NRNP/PRAC 6645 Assignment: Comprehensive Psychiatric Evaluation Template

NRNP/PRAC 6645 Assignment: Comprehensive Psychiatric Evaluation Template


CC (chief complaint): Suicidal ideation (SI) and self-injurious behavior (SIB).

HPI: Patient is a 15 years old Caucasian male with a, anxiety, mood instability, and SIB who presents to this outpatient treatment program as stepdown from inpatient where he was admitted for SI and SIB.

Patient reports SI since the age of 13 – 14 years old and was seeing a therapist twice a month. However, SI worsened in April 2021 at age 15 years old due to stress and anxiety related to school and relationship with girlfriend. Patient was brought to the emergency department (ED) for feeling unsafe at home due to identified method (cut wrist with a knife, overdose on medication, jump from a bridge) but no plan. At the time patient was taking Concerta for then recently diagnosed ADHD. However, Concerta was ineffective and possibly caused loss of appetite. Patient was hospitalized in inpatient psychiatric unit from 4/7/2021 – 4/27/2021 and attended intensive outpatient (IOP) treatment from 4/28/2021 – 5/25/2021, and thereafter, continued traditional outpatient. On 8/15/2021, a day prior to school starting patient returned to ED for SI and laceration requiring sutures. Patient reports school starting was a major stressor especially due to ex-girlfriend going to the same school. Patient was admitted to inpatient psych till 8/24/2021. During this hospitalization patient disclosed being bisexual and parents appeared to have been understanding and supportive. Patient stepped down to partial hospitalization (PHP) as of 8/26/2021. Patient had multiple medication changes since his first inpatient admission in April 2021, however, reports no improvement. Patient reports depressed mood, anhedonia, loss of energy, poor concentration, feelings of hopelessness, irritability, and isolation. Patient reports getting at least 8 hours of sleep every night, however, he wakes up a lot. Patient also reports decrease in appetite, however, gained weight due to eating unhealthy and not being physically active. Per mother, patient used to be in a swim team but hasn’t been doing any physical activity lately.

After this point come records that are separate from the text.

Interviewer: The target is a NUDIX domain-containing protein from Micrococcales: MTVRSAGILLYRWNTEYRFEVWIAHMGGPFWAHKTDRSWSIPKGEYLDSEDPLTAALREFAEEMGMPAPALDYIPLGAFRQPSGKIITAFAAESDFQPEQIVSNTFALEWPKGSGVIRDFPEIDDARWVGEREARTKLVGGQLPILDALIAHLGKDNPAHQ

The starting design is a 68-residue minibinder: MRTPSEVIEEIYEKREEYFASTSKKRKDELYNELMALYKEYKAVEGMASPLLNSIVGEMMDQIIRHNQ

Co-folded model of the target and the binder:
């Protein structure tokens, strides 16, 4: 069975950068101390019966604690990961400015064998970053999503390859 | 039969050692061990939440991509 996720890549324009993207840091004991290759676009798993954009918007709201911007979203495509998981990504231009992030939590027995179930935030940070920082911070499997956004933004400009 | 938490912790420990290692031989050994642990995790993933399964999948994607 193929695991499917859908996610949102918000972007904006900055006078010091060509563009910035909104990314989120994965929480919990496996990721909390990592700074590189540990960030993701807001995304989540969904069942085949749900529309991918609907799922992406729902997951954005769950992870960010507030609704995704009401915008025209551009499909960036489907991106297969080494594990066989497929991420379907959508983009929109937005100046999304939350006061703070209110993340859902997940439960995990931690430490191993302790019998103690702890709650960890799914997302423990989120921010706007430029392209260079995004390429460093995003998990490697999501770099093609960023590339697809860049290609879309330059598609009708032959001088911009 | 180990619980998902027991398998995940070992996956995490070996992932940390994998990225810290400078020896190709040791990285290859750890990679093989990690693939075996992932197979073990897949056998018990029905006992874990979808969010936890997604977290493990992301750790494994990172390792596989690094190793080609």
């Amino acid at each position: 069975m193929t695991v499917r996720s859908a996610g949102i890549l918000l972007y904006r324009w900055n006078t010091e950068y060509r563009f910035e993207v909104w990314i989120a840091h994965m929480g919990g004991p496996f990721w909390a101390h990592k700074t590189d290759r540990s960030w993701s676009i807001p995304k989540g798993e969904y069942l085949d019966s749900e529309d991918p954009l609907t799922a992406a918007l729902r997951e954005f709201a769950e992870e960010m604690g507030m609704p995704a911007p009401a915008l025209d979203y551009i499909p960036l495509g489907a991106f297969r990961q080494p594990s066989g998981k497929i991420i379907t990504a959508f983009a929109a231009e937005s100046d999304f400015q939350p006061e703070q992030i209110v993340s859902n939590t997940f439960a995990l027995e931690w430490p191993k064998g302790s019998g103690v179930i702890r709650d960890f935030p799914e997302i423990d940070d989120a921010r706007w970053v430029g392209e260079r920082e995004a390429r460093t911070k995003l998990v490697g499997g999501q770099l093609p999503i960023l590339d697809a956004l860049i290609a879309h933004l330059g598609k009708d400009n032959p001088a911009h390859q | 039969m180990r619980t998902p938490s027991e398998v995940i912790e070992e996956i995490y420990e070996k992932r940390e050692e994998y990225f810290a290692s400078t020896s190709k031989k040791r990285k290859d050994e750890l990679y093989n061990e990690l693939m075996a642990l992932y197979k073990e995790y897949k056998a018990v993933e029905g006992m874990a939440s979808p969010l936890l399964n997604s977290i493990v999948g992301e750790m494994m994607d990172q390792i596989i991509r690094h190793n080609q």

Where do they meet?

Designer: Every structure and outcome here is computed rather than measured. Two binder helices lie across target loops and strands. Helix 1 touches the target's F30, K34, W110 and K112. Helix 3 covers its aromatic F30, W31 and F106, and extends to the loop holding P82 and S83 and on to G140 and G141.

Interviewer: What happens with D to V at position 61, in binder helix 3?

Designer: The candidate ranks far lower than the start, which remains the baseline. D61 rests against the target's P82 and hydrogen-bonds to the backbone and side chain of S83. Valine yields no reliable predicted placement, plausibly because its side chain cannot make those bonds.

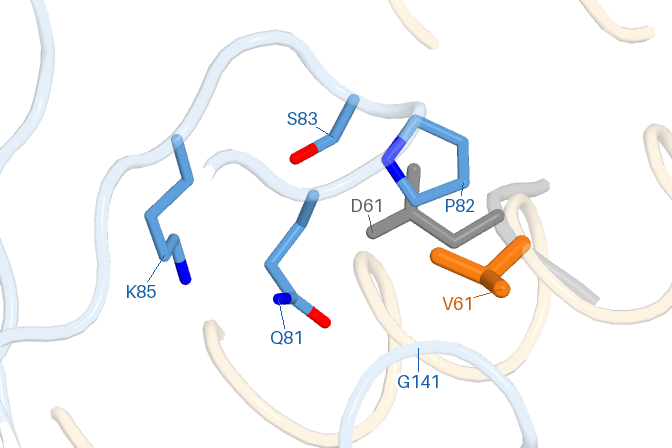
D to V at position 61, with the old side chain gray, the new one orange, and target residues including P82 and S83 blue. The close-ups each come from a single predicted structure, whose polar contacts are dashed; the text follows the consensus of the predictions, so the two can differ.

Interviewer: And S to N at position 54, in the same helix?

Per mother, patient has poor hygiene and showers once a week with reminders.

Patient currently endorsing symptoms consistent with a DSM5 diagnosis of major depressive disorder without psychosis (MDD), generalized anxiety disorder (GAD), social anxiety disorder, and attention deficit hyperactivity disorder (ADHD).

Past Psychiatric History:

  • General Statement: ‘I feel like taking my life and injuring myself.’
  • Caregivers (if applicable): Mother and father since patient is a minor. However, patient is independent to care for self.
  • Hospitalizations: Inpatient psychiatric admission 4/7/2021 – 4/27/2021, Intensive outpatient 4/28/2021 – 5/25/2021, inpatient 8/15/2021 – 8/24/2021
  • Medication trials: Concerta (ineffective), Zoloft (ineffective), Seroquel (hand tremors).
  • Psychotherapy or Previous Psychiatric Diagnosis: Patient was seeing therapist twice a month prior to first inpatient admission. History of depression, anxiety, and ADHD.

Substance Current Use and History: denies

Family Psychiatric/Substance Use History: There is history of anxiety in the client’s family. His father was diagnosed with anxiety disorder when he was 35 years. There is no other history of psychiatric condition or substance abuse.

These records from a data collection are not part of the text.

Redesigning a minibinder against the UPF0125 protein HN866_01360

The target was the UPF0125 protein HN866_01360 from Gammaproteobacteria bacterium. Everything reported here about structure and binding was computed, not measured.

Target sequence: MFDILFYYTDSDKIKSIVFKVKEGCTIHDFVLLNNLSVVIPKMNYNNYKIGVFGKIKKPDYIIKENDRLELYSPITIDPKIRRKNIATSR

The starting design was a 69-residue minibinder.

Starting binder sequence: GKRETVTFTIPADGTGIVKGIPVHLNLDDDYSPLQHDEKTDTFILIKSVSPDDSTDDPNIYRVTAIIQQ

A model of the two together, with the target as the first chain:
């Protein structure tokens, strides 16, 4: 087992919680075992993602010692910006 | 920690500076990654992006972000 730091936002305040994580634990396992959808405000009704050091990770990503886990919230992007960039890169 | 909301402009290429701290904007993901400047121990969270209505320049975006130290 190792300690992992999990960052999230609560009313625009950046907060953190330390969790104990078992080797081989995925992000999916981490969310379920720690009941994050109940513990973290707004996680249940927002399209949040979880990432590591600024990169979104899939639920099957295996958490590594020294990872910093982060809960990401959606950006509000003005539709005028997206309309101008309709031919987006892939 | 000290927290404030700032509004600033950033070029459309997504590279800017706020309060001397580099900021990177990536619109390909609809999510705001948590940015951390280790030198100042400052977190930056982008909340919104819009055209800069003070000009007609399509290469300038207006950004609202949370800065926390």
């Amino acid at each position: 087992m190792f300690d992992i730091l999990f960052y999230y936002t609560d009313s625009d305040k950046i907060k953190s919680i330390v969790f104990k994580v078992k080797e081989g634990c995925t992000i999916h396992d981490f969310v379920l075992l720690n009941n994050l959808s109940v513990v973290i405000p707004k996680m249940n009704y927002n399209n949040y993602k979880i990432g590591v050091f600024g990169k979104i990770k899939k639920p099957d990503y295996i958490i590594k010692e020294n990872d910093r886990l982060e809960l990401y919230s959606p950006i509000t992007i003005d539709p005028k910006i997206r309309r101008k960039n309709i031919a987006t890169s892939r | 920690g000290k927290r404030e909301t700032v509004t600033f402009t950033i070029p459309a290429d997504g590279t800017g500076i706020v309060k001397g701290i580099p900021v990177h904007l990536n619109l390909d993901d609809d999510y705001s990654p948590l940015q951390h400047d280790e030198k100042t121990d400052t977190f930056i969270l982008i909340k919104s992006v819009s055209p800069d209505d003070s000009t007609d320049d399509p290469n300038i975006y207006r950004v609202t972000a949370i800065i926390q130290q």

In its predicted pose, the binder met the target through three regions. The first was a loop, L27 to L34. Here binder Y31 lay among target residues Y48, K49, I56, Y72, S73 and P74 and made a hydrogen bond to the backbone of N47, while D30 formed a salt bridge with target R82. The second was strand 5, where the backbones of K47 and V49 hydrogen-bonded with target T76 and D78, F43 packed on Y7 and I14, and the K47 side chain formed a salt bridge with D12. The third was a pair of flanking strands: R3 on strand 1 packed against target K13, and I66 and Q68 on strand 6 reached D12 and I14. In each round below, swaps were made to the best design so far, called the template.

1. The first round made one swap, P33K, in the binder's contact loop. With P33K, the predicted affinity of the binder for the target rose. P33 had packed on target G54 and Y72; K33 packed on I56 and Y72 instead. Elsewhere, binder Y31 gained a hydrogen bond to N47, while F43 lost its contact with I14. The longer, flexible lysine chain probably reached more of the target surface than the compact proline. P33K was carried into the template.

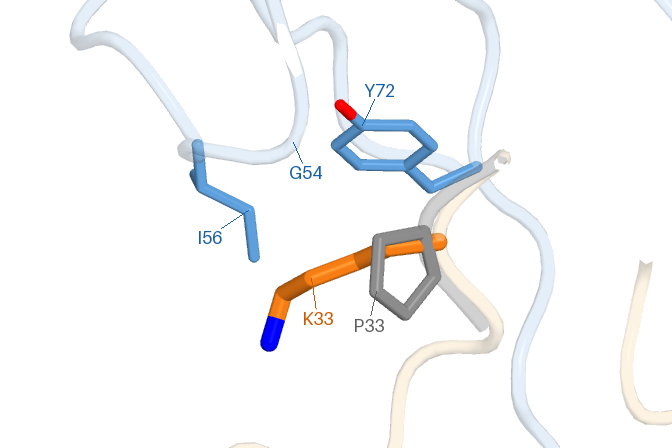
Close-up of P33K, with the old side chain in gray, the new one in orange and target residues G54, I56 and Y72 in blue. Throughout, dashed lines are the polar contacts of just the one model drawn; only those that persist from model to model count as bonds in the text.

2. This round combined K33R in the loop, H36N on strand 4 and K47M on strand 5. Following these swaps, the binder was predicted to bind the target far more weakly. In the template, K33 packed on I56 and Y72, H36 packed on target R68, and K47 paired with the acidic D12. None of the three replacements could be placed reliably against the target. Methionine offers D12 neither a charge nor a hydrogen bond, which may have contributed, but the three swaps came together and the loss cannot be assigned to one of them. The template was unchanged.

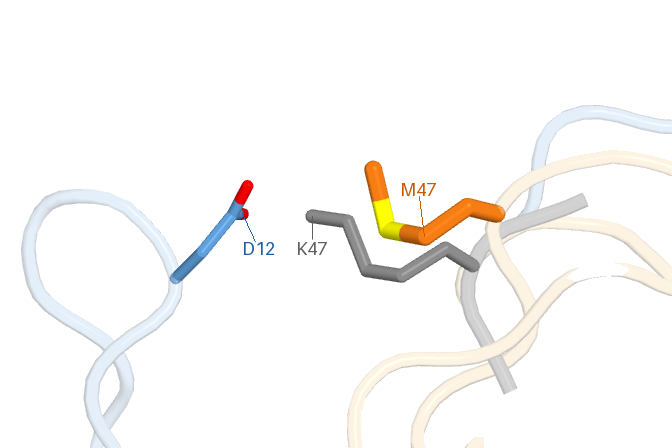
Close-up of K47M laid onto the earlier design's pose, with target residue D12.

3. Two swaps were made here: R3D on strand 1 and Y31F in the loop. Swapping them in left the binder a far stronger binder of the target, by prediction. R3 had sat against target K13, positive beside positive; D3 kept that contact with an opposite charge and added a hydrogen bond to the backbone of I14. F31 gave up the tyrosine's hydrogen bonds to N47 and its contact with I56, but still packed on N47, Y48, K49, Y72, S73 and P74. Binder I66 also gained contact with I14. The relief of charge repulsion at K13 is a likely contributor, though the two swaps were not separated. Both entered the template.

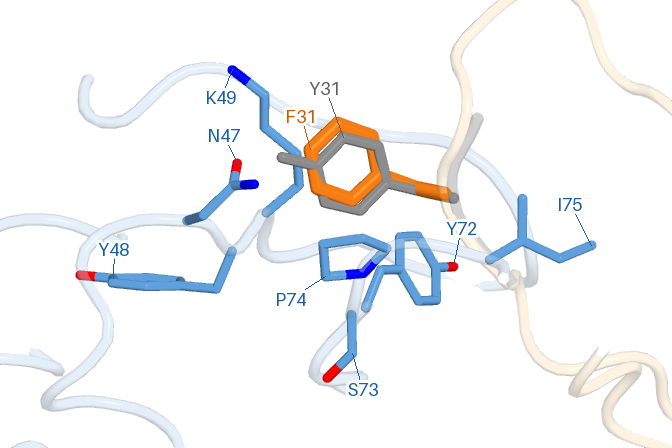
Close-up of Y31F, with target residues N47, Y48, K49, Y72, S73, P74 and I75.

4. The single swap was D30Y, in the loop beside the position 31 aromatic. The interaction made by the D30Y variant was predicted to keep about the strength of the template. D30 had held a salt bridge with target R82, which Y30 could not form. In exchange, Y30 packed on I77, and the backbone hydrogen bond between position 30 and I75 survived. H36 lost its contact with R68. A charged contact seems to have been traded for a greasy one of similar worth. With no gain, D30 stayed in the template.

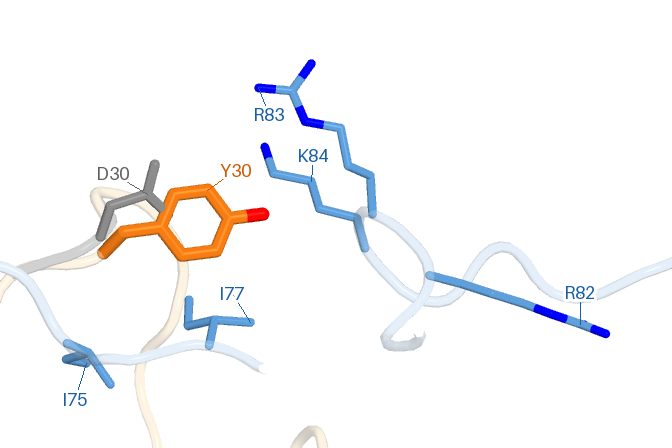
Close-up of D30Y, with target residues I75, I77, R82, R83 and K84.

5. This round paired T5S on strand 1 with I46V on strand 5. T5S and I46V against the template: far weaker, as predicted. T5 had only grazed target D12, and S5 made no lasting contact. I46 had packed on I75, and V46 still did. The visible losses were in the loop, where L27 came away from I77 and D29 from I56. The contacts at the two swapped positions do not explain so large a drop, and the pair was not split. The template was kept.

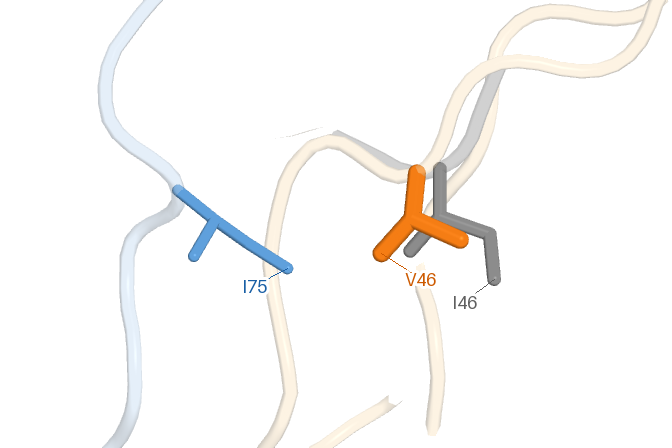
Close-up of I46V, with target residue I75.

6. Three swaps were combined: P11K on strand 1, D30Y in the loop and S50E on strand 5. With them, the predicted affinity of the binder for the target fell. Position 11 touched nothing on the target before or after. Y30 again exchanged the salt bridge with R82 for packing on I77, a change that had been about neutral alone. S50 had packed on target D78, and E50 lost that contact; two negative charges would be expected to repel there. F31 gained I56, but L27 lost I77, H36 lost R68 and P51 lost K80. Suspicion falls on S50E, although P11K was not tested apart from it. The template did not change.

Psychosocial History: Patient is a student in sophomore year at a local high school with 504 plan for ADHD. Lives at home with mother, father, and a 17 years old brother. Patient is single and in no relationship currently (broke up with girlfriend). Used to be in a swim team, but currently does not exercise or swim.

Medical History: The client has history of two hospital admissions due to suicidal ideations and self-injury. The first admission was between 4/7/2021 and 4/27/2021 while the second admission was 8/24/21-8/26/21. He has no other history of hospital admission.

  • Current Medications: the client is currently using Sertraline (Zoloft) 200 mg daily, Seroquel 200 mg nightly, Strattera 80 mg
    NRNP PRAC 6645 Assignment Comprehensive Psychiatric Evaluation Template

    daily, and Hydroxyzine 50 mg twice daily as needed for anxiety.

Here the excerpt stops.